Barbara Hewson told online magazine Spiked that the move was necessary in the wake of the Jimmy Savile scandal to end the “persecution of old men”.
Now in a short Twitter exchange this morning it was brought to my attention that the problem isn’t immorality. In fact, the problem may not even be corruption as such. Rather, so much of what we do in both large and small corporate organisations is done with a transcendental amorality. We are circumscribed by process and procedure – and we assume the bigger view is not ours to own. We assume that those who set up process and procedure knew what they were doing when they trained us.
Yet this very amorality, this unquestioning behaviour, this inability to think from scratch and try and perceive – on a rolling basis – a broader set of consequences from our acts, leads to outcomes which are anything but amoral. We ourselves are not immoral – most of us are truly not corrupt – but the accumulation of all our individual tasks does seem to lead more and more to utterly unjust outcomes.

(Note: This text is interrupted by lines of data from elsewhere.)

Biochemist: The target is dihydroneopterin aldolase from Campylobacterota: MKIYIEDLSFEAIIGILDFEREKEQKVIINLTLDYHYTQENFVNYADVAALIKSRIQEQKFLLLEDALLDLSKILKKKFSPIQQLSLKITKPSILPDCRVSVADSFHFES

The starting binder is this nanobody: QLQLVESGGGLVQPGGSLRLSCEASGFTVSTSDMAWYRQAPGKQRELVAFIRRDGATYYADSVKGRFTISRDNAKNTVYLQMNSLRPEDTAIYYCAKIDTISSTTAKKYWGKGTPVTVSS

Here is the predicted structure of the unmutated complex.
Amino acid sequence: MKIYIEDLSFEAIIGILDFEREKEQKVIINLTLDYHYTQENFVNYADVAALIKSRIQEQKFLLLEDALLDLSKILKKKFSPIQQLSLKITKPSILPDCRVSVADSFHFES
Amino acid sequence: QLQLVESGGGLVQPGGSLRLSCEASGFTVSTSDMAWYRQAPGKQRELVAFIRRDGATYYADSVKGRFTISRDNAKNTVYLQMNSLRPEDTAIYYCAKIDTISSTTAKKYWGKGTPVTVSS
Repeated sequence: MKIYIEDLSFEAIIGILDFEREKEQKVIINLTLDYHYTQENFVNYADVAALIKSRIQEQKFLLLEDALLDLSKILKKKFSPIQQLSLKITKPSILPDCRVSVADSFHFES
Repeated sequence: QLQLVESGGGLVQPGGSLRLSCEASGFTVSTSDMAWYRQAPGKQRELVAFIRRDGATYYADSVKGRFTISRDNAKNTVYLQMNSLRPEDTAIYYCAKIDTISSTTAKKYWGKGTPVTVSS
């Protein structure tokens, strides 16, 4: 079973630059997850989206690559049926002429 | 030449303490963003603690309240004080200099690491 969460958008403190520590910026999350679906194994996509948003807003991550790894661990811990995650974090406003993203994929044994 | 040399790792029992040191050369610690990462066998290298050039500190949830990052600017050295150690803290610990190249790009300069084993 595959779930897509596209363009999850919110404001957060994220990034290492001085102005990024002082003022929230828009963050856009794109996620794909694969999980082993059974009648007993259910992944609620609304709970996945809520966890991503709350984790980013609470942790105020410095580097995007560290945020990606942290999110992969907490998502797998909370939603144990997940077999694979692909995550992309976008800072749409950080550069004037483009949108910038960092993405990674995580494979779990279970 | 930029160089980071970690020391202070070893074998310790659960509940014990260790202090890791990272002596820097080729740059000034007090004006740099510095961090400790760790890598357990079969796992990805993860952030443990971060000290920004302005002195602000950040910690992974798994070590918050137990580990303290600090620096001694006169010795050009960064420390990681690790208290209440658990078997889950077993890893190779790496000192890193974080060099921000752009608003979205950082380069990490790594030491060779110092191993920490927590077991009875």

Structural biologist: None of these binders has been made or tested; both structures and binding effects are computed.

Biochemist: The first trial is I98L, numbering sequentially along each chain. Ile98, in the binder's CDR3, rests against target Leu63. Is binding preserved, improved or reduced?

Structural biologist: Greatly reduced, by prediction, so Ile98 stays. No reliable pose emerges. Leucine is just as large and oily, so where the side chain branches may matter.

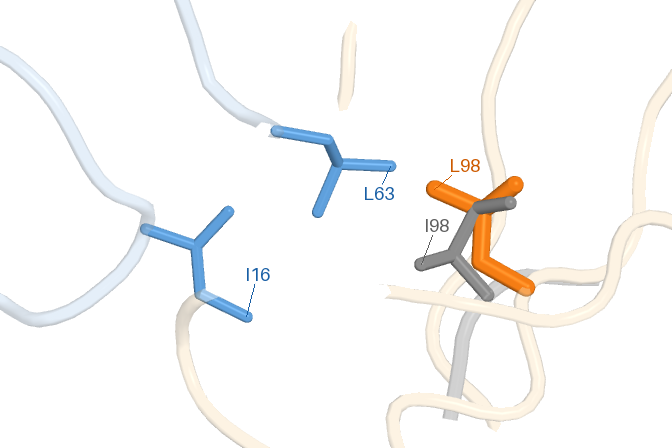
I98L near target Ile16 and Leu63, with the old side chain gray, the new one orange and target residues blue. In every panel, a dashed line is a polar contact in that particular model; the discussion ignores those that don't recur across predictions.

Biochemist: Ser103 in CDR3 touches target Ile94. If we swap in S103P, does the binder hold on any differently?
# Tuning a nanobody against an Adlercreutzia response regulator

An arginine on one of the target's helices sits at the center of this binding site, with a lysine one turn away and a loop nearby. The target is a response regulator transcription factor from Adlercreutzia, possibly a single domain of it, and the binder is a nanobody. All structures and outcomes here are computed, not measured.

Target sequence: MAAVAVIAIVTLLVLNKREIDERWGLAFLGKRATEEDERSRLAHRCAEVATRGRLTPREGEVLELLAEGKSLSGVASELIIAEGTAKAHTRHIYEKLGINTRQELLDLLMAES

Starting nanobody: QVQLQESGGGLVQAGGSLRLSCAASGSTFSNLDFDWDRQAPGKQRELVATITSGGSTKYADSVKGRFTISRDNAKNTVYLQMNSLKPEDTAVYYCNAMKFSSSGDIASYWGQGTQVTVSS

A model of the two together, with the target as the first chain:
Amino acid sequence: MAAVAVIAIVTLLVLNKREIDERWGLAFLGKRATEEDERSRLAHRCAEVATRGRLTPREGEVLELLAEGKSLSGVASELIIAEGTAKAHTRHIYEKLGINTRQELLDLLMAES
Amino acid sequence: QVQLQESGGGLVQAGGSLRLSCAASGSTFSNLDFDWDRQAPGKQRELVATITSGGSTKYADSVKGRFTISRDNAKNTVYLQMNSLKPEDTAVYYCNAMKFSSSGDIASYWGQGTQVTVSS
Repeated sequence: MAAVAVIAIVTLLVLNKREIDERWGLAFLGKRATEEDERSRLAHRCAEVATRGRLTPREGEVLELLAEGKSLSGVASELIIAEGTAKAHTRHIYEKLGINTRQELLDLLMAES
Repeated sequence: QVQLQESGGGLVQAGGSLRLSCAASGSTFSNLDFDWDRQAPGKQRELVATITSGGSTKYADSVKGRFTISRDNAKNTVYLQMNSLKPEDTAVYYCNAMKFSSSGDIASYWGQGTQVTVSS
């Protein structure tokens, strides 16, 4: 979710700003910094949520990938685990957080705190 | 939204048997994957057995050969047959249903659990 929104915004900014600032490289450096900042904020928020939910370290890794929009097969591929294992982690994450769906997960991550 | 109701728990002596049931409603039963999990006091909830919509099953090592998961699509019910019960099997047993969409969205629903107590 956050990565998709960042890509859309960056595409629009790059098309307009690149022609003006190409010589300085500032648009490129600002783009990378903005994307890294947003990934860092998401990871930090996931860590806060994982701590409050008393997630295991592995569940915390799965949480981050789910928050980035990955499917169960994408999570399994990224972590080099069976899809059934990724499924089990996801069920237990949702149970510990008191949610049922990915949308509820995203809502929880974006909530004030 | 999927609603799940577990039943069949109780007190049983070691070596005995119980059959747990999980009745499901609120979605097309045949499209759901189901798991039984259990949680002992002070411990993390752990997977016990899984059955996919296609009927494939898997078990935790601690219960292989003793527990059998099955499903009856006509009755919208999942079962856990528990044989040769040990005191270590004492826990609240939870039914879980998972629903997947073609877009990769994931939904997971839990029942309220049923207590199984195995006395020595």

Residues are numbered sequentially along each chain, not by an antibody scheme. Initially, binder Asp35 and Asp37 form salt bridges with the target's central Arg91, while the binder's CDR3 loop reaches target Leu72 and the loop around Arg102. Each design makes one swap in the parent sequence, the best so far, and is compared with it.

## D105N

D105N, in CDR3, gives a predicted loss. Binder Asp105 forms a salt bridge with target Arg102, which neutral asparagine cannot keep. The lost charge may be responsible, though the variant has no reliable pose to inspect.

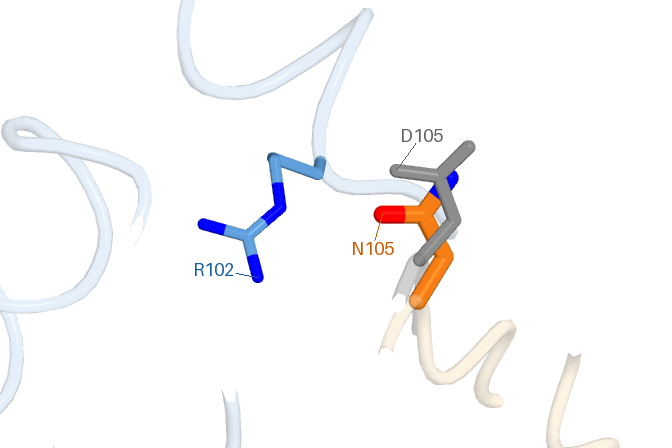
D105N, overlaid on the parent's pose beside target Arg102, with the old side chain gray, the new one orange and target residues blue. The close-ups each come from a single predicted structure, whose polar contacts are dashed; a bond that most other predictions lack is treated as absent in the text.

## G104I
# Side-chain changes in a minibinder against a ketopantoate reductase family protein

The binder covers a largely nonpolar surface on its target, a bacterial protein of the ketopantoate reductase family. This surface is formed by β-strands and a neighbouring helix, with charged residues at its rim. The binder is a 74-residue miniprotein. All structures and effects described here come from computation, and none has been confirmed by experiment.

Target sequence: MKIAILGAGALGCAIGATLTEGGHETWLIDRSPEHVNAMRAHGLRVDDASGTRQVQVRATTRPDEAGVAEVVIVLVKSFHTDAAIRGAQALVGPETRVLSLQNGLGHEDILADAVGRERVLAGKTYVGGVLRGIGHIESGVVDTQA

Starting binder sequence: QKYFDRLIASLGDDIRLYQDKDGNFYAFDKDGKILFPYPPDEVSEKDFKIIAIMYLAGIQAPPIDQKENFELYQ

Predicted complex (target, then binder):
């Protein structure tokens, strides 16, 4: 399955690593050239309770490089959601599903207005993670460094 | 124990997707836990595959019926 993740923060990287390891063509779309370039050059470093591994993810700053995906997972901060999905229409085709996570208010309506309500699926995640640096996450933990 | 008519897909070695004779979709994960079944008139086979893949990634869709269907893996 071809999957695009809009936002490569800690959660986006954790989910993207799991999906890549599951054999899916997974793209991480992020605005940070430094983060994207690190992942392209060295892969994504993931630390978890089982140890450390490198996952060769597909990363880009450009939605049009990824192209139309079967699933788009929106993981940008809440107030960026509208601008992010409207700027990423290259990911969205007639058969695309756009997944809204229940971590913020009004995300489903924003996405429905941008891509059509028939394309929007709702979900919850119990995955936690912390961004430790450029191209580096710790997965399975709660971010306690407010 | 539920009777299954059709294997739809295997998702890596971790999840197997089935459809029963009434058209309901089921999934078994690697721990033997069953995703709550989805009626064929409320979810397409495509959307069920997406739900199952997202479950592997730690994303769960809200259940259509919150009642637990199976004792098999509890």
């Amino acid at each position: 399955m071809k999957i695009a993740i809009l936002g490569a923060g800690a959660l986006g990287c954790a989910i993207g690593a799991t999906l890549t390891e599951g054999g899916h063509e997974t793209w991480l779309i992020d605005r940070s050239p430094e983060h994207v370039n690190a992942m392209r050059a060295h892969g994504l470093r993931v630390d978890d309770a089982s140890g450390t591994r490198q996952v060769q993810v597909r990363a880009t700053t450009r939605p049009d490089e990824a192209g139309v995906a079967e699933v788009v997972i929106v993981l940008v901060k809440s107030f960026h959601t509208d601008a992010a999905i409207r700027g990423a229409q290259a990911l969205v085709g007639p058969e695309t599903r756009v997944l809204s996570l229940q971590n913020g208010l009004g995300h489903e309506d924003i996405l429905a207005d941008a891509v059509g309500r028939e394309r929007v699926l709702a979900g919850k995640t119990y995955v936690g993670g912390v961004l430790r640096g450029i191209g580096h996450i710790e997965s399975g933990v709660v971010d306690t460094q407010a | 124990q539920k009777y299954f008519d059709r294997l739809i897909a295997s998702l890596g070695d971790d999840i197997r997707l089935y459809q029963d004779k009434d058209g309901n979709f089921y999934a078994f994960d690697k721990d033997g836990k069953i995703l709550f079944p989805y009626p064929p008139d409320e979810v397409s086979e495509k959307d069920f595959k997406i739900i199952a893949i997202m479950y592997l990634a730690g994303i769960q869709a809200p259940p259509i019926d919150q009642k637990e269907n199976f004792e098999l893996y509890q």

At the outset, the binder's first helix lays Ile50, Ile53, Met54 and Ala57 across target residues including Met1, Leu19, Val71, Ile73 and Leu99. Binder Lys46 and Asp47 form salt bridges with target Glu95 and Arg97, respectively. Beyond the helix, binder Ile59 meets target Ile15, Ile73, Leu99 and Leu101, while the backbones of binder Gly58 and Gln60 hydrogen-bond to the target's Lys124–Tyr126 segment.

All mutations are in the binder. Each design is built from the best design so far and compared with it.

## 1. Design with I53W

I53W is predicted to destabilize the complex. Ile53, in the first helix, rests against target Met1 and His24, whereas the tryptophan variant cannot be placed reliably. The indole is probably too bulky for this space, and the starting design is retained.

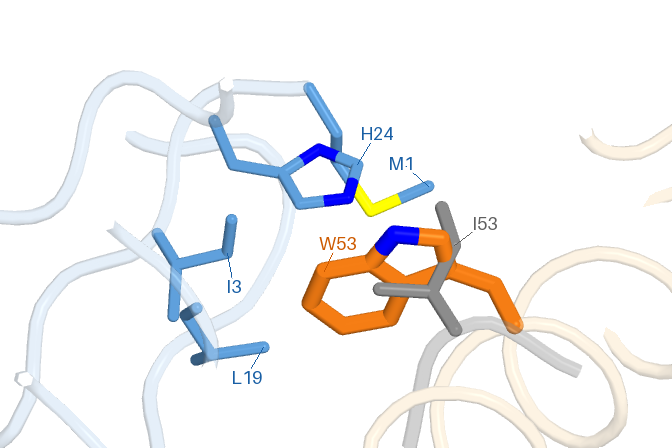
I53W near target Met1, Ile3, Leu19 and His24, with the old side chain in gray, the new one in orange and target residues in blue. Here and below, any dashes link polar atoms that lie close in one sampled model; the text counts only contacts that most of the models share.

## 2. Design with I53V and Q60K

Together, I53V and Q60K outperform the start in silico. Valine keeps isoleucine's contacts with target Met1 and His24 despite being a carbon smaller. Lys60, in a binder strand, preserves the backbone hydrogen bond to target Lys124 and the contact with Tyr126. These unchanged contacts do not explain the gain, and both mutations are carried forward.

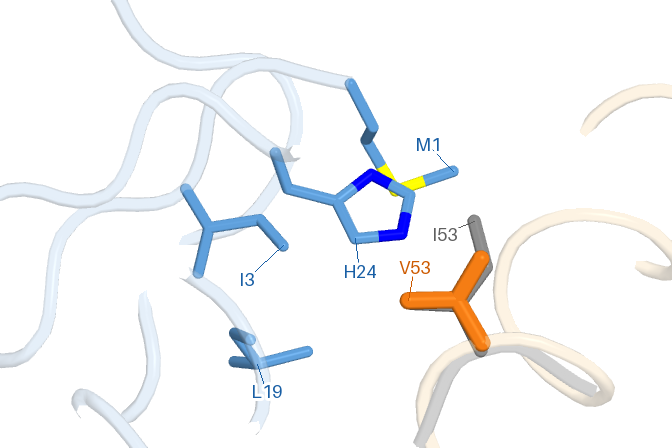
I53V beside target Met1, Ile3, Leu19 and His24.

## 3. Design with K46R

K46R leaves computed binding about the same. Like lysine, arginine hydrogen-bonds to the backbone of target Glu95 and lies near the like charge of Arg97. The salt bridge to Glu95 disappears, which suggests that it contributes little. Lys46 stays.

Is it then a systemic question as the Independent reports it might be? Or is it a question of people-culture? After all, you can have any number of protective processes and procedures in place but if the people who are supposed to operate them are of a mind to, any and all may quite easily – and eventually – be circumvented.
The battlecry for the anti-Europeans is that Europe is a dirty patchwork of vile and corrupt marshes we need to retreat from. And yet recent attempts to drag us out of such fields only makes me wonder if the true powers-that-be are looking more to defend their own rights to perpetuate a very British corruption from international law and wider socially-inspired movements than to revert what was apparently once an honest public life to a semblance of modest functionality.
Corrupt or “just” amoral? Does it really matter in the final analysis? The evidence of the impact of widespread corruption – that is to say, inefficient and ineffective socioeconomic systems – is all around us. You don’t need to drill down into that individual or the other to know that the inefficiency and ineffectiveness I mention must be inspired by something seriously wrong.
Solutions? Lord, I really don’t know. I really don’t know where to start. But perhaps we should take a lesson from the best corporate organisations: when you struggle to know the true extent of the bigger picture, start with bitesized pieces. And maybe, just maybe, attempt to comprehend that just as those poor workers were trapped and died in the rubble of a Bangladeshi building, so too many people here in the West – whilst not losing their lives – are wasting their existences in systems which also, in a way, serve to entrap them.
Just because you act in an amoral fashion doesn’t make you immoral. Even as, perhaps, the results of your actions are.
There’s a lesson to be drawn there, then, about how we see, consult and work with others.
Maybe it’s time we thought the best of our fellow workers. And acted in consequence.